One of the most fascinating illusions human perception is prone to is that of colour constancy. The astounding effect of this illusion is most clearly seen in this powerful illustration created by R. Beau Lotto. The blue tiles on the left and the yellow tiles on the right are both represented by the same neutral grey, but are perceived as completely different local colours within different colour spaces. This is the effect of our brain working to maintain consistent local colours of objects regardless of changing lighting conditions. Whilst this has significant advantages for survival and in our day to day lives, this illusion wreaks havoc on our ability to see the true colour of what we perceive and make accurate judgements on what colour to mix when working to make believable representational paintings.

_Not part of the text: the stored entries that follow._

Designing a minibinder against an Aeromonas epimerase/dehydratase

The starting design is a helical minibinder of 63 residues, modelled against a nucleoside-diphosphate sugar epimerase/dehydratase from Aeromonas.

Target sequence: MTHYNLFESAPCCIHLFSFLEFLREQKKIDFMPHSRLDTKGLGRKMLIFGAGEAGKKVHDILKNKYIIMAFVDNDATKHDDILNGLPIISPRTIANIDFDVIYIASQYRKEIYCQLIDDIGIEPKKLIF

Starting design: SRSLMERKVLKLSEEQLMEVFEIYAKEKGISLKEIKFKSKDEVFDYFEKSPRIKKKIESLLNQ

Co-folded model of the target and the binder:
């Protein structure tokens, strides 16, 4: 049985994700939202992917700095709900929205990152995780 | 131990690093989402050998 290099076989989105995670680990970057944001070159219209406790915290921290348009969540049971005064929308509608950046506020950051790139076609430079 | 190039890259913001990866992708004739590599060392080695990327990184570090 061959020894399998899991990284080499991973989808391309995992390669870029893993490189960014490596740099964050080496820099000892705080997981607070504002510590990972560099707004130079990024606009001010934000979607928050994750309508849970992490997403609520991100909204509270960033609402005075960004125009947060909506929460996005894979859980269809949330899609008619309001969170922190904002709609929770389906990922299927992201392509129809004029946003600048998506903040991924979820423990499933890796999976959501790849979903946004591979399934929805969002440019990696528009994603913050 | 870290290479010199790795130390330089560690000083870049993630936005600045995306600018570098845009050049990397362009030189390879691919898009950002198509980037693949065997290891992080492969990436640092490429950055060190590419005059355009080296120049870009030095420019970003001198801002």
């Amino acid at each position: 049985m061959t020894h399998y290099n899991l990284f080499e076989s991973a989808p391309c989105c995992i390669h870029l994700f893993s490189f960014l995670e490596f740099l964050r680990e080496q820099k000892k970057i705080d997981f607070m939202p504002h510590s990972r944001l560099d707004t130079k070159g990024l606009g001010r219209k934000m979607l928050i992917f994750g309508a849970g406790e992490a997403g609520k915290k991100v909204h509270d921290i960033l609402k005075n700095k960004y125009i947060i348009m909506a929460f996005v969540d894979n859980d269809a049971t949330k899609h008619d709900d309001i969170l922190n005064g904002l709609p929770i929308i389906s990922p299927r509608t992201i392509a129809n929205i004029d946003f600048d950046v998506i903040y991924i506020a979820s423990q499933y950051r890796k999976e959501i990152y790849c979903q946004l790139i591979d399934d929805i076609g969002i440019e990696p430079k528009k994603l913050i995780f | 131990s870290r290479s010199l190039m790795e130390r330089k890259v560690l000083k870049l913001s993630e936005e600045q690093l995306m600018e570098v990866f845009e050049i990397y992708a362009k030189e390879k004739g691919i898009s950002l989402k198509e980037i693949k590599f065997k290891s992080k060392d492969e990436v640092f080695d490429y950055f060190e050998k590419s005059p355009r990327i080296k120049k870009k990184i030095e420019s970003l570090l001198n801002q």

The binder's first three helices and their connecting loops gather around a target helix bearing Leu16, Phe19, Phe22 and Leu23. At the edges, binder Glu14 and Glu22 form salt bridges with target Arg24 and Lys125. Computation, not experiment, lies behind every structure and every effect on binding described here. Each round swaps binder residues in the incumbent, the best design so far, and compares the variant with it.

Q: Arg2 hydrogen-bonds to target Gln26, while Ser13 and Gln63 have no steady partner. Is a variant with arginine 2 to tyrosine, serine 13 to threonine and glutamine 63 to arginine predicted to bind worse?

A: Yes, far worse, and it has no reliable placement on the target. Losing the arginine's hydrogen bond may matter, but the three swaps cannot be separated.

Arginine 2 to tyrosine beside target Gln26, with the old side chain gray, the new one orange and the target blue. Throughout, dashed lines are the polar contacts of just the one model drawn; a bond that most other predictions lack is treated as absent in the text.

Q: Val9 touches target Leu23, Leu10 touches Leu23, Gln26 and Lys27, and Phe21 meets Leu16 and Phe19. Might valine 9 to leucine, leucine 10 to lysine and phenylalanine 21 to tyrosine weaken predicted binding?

Students often make the mistake of relying too much on their idea of the inherent or ‘local’ colour of an object. The local colour of an object is the colour seen in a perfectly balanced white light, such as the light of a fully overcast day. Thinking in this way can lead us into trouble as the perceived colour is always heavily affected by the character of the light source: a red object may present a purple colour in the lights if lit by a sufficiently cool light source or orange if lit by something warm. To combat this phenomenon, LARA students are encouraged to focus on ‘painting the light’ of their subject rather than focusing on the ‘colour’ of the objects themselves. Colour choices must be made within their proper context.
Nowhere was this idea of ‘painting the light’ more thoroughly explored than in Claude Monet’s series of Haystack paintings. Completed between the years 1888 and 1891, Monet explores an extraordinary range of light effects on the most humble of subjects. Students would do well to study the enormous range of hues and saturations that Monet recorded so delicately from the same subject. For him every new painting was a new puzzle to be solved, nothing was assumed. This is the attitude we should always take when approaching a new painting.